[Opening INFORMATION PROVIDED section]

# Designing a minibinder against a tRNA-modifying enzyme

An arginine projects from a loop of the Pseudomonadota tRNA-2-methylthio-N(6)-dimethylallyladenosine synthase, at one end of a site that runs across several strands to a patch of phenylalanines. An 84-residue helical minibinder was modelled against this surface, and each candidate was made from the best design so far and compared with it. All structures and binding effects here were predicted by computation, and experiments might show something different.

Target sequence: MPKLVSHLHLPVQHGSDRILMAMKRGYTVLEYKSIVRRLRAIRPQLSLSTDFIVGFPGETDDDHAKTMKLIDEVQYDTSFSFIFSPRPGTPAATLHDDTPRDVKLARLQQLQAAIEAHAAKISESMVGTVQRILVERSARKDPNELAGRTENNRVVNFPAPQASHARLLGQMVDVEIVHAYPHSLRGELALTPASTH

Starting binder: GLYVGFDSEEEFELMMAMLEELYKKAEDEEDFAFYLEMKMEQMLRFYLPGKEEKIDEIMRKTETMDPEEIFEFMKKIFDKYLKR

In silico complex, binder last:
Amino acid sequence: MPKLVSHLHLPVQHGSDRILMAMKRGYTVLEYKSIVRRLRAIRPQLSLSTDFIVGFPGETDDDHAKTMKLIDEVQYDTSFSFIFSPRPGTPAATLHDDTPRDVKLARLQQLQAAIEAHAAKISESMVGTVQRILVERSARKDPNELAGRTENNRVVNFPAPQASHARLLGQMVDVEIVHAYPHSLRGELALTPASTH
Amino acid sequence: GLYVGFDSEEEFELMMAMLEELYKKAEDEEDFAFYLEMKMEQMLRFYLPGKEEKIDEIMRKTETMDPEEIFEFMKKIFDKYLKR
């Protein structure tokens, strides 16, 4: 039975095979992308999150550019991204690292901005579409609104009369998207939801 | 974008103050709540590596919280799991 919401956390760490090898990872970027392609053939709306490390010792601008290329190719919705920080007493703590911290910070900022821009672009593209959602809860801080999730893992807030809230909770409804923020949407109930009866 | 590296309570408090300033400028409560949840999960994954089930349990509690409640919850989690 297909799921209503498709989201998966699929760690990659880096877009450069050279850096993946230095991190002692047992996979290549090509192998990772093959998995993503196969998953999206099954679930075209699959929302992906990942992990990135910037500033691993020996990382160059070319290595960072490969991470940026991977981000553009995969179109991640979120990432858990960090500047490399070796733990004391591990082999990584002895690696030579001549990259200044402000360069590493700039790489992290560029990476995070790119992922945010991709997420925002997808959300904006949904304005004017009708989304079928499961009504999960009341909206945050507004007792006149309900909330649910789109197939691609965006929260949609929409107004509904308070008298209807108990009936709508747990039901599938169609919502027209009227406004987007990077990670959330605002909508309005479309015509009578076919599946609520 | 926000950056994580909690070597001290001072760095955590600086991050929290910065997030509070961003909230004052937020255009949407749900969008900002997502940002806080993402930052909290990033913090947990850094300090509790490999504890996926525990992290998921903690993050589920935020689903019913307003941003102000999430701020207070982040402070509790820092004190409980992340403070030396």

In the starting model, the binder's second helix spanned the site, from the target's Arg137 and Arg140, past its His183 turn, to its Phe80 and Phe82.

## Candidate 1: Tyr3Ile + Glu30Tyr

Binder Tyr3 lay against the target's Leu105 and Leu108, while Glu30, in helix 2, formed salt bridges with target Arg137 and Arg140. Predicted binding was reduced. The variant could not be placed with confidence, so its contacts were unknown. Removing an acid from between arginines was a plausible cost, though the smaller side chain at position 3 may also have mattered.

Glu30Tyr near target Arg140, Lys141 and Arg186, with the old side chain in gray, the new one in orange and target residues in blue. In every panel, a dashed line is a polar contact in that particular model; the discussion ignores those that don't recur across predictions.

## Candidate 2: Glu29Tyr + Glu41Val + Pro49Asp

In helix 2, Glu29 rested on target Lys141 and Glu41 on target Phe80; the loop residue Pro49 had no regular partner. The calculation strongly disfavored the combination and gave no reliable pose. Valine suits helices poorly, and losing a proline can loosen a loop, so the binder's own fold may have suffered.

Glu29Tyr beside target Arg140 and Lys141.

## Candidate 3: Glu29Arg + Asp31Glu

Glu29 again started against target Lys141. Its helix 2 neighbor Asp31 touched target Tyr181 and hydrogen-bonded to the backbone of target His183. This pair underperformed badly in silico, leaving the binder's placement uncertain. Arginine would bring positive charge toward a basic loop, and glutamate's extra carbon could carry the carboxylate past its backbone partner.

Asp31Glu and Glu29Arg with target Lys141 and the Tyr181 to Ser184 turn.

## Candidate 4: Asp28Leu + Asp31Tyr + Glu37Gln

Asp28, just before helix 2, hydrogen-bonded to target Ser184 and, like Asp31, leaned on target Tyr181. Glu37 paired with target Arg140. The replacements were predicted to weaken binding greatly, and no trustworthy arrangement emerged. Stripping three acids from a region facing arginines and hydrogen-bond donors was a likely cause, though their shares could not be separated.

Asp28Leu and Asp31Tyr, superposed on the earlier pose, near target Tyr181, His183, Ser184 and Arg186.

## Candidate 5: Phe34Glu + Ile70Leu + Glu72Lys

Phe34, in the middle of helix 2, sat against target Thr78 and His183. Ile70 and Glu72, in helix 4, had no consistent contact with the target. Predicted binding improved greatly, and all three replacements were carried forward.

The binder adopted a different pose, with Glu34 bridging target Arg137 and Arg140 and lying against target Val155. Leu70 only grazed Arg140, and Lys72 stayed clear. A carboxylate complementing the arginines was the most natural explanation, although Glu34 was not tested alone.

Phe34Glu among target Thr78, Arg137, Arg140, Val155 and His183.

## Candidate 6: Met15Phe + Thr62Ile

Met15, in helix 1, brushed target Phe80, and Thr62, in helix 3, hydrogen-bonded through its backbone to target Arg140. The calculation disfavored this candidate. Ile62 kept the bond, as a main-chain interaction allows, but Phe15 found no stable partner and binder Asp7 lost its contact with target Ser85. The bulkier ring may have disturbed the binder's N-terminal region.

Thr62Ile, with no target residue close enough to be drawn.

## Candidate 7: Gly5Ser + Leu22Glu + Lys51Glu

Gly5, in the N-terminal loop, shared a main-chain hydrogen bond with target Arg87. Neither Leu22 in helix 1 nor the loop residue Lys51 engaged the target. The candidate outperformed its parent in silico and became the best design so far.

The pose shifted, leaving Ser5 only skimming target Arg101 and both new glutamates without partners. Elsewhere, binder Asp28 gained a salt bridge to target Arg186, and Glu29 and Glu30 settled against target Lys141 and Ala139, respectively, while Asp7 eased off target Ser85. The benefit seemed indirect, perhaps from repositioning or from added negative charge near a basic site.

[Closing INFORMATION PROVIDED section]
[Opening INFORMATION PROVIDED section]

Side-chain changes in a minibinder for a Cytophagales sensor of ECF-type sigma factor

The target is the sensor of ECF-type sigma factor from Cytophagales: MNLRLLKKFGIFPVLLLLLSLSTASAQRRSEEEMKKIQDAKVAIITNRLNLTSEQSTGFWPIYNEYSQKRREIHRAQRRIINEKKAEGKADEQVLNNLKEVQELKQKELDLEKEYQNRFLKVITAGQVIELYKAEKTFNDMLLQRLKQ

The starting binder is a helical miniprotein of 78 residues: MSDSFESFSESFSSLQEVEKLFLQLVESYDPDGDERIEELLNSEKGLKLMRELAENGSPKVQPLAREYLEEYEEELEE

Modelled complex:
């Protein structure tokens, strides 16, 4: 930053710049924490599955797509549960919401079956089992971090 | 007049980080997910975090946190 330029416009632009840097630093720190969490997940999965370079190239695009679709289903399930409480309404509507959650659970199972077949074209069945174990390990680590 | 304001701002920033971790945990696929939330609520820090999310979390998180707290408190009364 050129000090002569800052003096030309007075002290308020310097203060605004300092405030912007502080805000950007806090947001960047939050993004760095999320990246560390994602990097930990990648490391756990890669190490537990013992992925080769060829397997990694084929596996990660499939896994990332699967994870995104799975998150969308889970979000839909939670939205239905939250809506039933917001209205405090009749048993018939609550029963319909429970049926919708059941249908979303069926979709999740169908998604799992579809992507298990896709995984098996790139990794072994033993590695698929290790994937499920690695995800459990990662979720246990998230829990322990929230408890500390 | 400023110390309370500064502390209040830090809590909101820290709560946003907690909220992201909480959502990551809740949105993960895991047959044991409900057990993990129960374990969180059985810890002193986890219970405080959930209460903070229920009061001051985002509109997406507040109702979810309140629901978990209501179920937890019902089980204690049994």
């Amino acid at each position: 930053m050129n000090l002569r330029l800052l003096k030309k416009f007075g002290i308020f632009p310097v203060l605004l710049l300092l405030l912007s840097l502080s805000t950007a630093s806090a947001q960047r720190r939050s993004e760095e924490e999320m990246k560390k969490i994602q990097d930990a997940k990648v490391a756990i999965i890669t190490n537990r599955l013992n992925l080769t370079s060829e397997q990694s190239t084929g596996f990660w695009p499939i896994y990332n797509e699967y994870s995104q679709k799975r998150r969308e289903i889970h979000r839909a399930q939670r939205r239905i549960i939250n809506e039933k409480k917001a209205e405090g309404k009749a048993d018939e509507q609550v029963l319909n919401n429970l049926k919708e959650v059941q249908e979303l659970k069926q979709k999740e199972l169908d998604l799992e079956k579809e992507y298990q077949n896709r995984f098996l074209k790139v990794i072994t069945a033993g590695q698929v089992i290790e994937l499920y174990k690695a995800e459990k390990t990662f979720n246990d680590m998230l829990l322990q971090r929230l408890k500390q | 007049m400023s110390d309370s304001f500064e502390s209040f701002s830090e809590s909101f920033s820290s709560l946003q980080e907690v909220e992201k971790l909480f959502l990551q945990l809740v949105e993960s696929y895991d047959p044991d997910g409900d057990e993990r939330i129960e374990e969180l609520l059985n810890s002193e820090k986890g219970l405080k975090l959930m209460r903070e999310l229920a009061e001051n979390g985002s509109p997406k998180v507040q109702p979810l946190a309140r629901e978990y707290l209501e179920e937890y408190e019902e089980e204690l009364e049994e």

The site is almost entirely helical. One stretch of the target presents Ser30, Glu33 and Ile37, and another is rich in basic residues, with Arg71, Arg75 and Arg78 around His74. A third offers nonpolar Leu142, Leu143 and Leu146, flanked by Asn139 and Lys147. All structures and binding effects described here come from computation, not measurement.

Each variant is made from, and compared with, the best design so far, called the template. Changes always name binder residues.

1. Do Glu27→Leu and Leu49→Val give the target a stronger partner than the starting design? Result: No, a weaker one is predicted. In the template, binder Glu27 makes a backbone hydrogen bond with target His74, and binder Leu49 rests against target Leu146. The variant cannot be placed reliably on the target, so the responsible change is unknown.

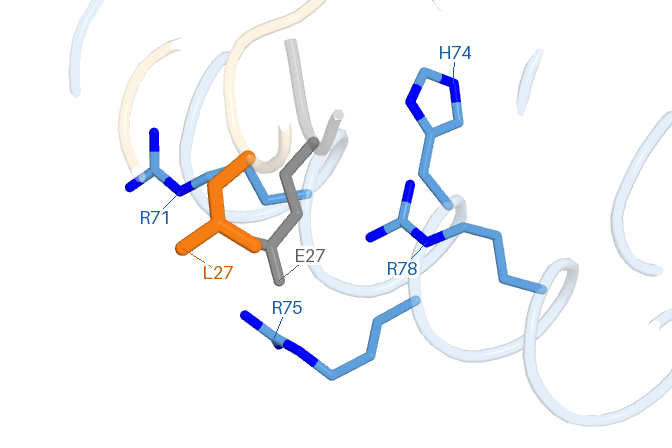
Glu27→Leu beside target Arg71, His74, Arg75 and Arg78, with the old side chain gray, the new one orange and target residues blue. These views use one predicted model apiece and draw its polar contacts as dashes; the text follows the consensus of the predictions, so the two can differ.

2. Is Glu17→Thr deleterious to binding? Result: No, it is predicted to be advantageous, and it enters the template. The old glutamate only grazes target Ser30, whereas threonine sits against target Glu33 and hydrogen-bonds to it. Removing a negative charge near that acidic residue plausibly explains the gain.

[Closing INFORMATION PROVIDED section]

# WHAT IS NEEDED
Look above for the line holding "Asp28, just before" and the line holding "## Candidate 6: Met15Phe + Thr62Ile", then output exactly those two lines and every line between them, nothing more.

# RESPONSE TO THIS EXERCISE
Asp28, just before helix 2, hydrogen-bonded to target Ser184 and, like Asp31, leaned on target Tyr181. Glu37 paired with target Arg140. The replacements were predicted to weaken binding greatly, and no trustworthy arrangement emerged. Stripping three acids from a region facing arginines and hydrogen-bond donors was a likely cause, though their shares could not be separated.

Asp28Leu and Asp31Tyr, superposed on the earlier pose, near target Tyr181, His183, Ser184 and Arg186.

## Candidate 5: Phe34Glu + Ile70Leu + Glu72Lys

Phe34, in the middle of helix 2, sat against target Thr78 and His183. Ile70 and Glu72, in helix 4, had no consistent contact with the target. Predicted binding improved greatly, and all three replacements were carried forward.

The binder adopted a different pose, with Glu34 bridging target Arg137 and Arg140 and lying against target Val155. Leu70 only grazed Arg140, and Lys72 stayed clear. A carboxylate complementing the arginines was the most natural explanation, although Glu34 was not tested alone.

Phe34Glu among target Thr78, Arg137, Arg140, Val155 and His183.

## Candidate 6: Met15Phe + Thr62Ile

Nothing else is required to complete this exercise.